### [Problem details]
Check every line of the data below for "beside". Copy each one that has it.

### [Source material]
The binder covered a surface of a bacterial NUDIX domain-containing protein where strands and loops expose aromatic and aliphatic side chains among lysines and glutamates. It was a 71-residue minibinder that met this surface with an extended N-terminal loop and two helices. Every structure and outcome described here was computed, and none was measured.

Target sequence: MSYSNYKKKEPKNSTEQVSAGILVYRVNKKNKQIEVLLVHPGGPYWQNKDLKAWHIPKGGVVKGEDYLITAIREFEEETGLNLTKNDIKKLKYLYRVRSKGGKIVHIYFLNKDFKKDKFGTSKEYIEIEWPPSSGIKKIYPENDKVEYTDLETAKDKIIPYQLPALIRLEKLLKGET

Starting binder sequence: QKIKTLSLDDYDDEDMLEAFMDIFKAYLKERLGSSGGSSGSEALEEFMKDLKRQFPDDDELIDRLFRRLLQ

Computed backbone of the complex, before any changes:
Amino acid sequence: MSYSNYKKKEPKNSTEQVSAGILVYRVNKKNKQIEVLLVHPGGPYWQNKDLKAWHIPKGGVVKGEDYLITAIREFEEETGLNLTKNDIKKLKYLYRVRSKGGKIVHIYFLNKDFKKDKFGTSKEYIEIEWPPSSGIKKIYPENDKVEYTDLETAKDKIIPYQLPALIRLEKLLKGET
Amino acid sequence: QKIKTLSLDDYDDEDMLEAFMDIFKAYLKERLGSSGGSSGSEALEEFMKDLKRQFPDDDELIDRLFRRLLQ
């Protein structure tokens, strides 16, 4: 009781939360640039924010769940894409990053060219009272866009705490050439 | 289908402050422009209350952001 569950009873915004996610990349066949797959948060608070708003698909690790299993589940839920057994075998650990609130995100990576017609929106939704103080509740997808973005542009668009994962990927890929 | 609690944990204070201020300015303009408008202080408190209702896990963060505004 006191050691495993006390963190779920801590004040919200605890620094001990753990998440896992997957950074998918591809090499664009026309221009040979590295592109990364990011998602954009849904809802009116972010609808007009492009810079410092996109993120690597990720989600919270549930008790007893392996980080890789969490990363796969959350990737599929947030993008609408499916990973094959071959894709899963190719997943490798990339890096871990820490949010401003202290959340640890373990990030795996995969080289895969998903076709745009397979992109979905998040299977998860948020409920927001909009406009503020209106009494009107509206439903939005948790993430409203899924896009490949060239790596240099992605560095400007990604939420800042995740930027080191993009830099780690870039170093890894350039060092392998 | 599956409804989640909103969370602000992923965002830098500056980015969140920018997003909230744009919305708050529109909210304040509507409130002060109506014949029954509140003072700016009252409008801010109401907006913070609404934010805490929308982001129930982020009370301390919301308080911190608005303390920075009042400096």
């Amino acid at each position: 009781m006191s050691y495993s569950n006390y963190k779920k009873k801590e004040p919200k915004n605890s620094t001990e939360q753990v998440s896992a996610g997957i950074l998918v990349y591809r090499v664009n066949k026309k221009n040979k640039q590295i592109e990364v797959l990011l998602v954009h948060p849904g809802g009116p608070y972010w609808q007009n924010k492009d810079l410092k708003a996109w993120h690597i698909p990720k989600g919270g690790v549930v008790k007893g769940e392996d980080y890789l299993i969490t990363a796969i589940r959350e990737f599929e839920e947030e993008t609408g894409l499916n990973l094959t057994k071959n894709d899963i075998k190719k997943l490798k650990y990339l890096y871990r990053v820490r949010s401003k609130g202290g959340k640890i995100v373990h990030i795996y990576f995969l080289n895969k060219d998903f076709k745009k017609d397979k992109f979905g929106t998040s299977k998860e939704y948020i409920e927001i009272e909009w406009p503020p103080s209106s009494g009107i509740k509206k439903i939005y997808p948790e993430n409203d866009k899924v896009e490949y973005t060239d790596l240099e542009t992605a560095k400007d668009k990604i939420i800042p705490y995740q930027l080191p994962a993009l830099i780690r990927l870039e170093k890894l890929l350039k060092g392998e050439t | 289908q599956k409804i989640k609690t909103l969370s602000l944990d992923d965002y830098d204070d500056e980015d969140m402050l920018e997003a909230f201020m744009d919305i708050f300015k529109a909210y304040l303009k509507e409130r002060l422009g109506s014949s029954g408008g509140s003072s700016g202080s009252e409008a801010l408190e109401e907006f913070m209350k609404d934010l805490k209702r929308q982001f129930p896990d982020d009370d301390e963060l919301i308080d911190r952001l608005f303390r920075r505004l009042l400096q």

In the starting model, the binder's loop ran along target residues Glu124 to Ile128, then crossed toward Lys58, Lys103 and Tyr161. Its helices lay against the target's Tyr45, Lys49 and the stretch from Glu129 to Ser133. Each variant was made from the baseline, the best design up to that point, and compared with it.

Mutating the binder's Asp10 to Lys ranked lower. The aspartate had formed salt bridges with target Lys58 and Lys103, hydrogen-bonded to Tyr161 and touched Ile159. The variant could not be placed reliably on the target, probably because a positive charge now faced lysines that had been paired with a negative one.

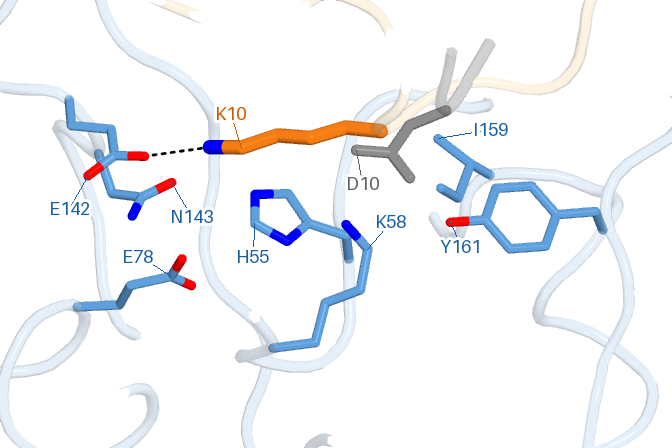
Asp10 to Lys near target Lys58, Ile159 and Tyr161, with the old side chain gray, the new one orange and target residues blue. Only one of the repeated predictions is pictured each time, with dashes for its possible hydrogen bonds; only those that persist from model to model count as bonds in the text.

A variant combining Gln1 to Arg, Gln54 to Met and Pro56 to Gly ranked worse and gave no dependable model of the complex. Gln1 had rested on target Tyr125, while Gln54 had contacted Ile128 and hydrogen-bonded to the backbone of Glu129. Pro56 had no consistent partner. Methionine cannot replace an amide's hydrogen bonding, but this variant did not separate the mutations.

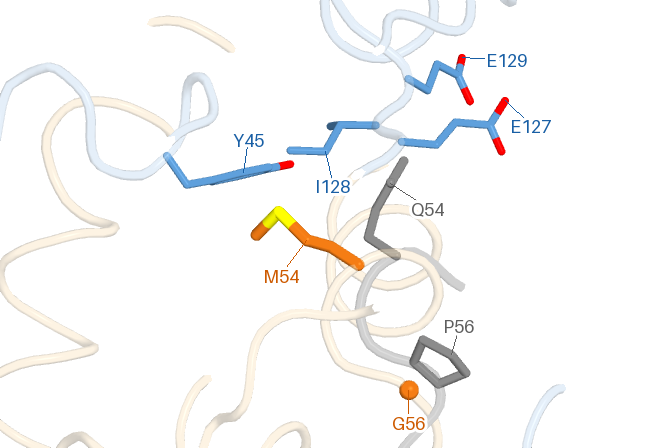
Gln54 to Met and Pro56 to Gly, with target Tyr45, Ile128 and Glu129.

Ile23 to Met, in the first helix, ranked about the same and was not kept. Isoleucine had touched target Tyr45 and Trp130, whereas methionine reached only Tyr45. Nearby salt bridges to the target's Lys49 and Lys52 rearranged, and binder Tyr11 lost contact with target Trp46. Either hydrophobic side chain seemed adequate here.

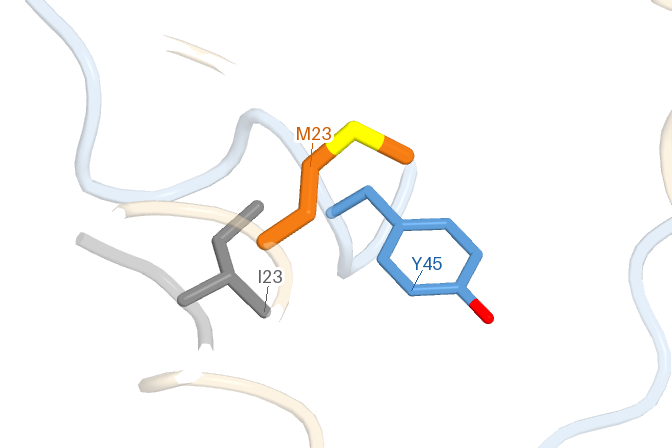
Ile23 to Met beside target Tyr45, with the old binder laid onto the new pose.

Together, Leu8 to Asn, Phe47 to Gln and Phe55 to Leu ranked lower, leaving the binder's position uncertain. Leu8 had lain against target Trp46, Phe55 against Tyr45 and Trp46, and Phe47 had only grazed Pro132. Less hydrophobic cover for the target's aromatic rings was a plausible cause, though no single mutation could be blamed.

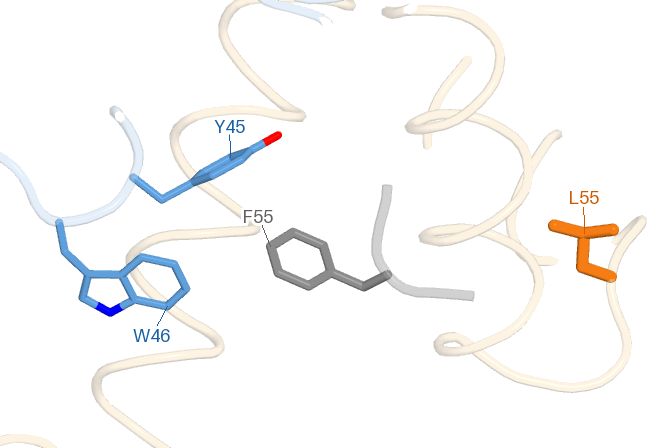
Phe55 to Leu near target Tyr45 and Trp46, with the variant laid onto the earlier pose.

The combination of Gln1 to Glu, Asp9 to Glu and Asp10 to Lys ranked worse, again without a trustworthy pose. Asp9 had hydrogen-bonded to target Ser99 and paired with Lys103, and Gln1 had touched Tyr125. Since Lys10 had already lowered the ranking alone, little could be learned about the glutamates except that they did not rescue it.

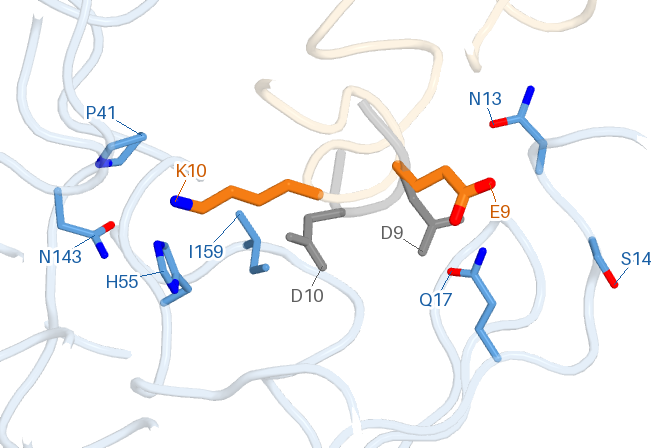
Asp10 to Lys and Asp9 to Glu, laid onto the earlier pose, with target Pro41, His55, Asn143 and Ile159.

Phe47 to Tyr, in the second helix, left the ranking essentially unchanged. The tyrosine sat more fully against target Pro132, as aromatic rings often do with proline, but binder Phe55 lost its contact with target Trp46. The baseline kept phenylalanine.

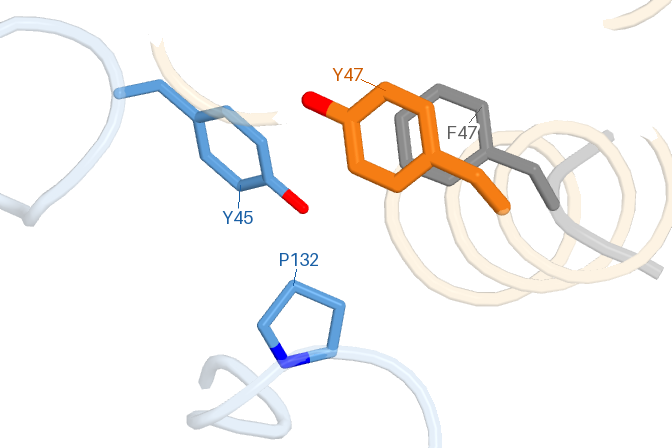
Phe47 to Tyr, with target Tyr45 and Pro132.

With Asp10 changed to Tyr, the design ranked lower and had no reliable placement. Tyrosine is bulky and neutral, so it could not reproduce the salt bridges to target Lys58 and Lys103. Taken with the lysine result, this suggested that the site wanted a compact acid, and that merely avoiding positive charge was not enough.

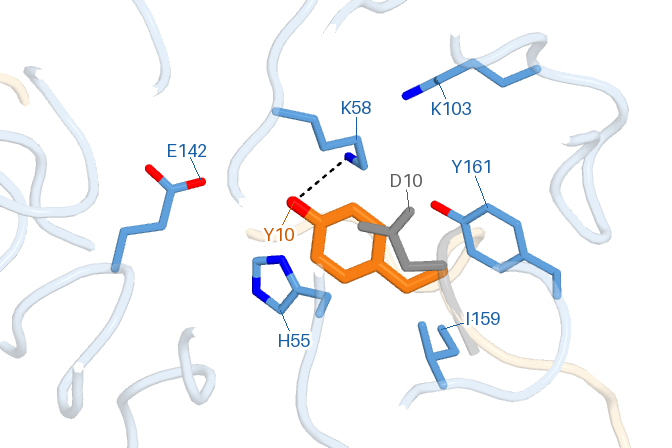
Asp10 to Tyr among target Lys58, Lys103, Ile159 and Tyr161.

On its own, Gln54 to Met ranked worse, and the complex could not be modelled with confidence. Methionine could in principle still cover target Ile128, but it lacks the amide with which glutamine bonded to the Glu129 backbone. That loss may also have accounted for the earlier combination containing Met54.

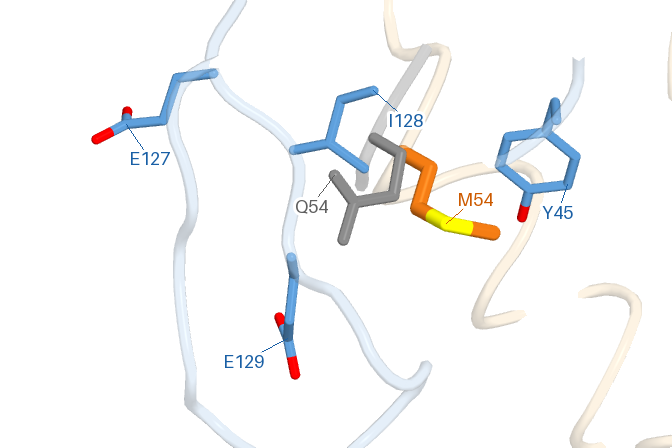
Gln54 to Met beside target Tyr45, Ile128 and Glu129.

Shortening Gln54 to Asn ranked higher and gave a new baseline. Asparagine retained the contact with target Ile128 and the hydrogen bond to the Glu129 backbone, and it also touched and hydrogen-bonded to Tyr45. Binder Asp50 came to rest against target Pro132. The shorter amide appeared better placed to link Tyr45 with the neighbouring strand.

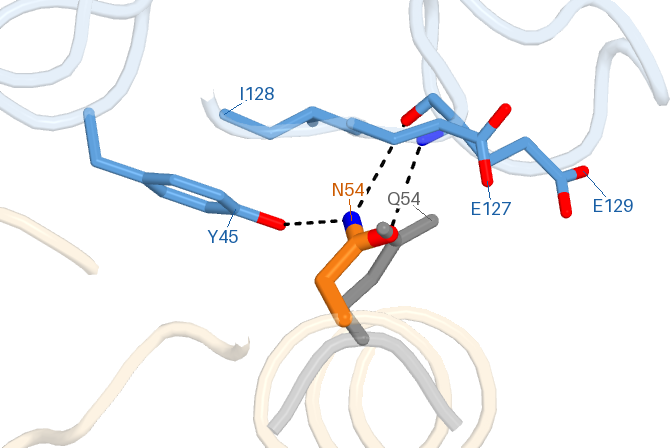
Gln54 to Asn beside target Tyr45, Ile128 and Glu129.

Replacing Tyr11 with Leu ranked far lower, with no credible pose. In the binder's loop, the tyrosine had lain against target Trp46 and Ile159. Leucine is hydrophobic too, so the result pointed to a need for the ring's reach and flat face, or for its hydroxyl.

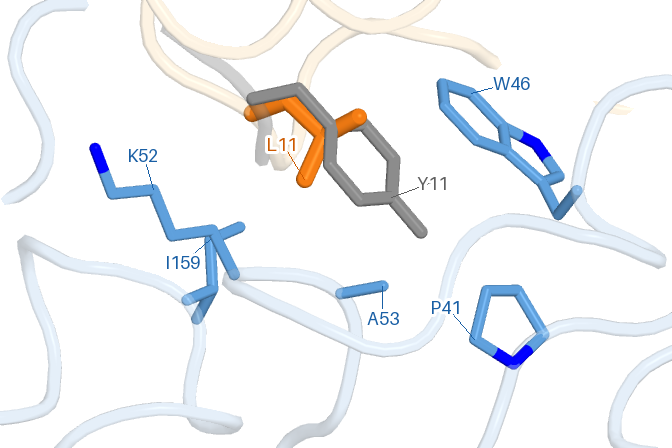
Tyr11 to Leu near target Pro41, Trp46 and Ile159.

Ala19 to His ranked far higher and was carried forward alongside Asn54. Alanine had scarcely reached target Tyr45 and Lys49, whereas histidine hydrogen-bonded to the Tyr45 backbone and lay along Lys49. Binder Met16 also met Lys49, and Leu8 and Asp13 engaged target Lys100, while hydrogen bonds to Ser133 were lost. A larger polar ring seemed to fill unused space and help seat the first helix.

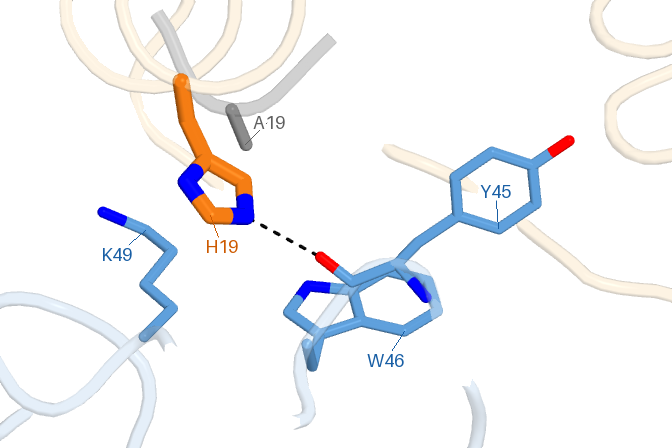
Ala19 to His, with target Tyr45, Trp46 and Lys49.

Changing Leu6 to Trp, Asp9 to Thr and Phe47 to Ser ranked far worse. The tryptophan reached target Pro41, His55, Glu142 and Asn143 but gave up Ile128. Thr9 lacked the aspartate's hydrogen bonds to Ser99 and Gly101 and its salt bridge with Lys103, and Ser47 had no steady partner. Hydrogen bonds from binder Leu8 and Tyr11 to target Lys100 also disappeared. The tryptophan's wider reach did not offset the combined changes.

### [Solved problem]
Ile23 to Met beside target Tyr45, with the old binder laid onto the new pose.
Gln54 to Met beside target Tyr45, Ile128 and Glu129.
Gln54 to Asn beside target Tyr45, Ile128 and Glu129.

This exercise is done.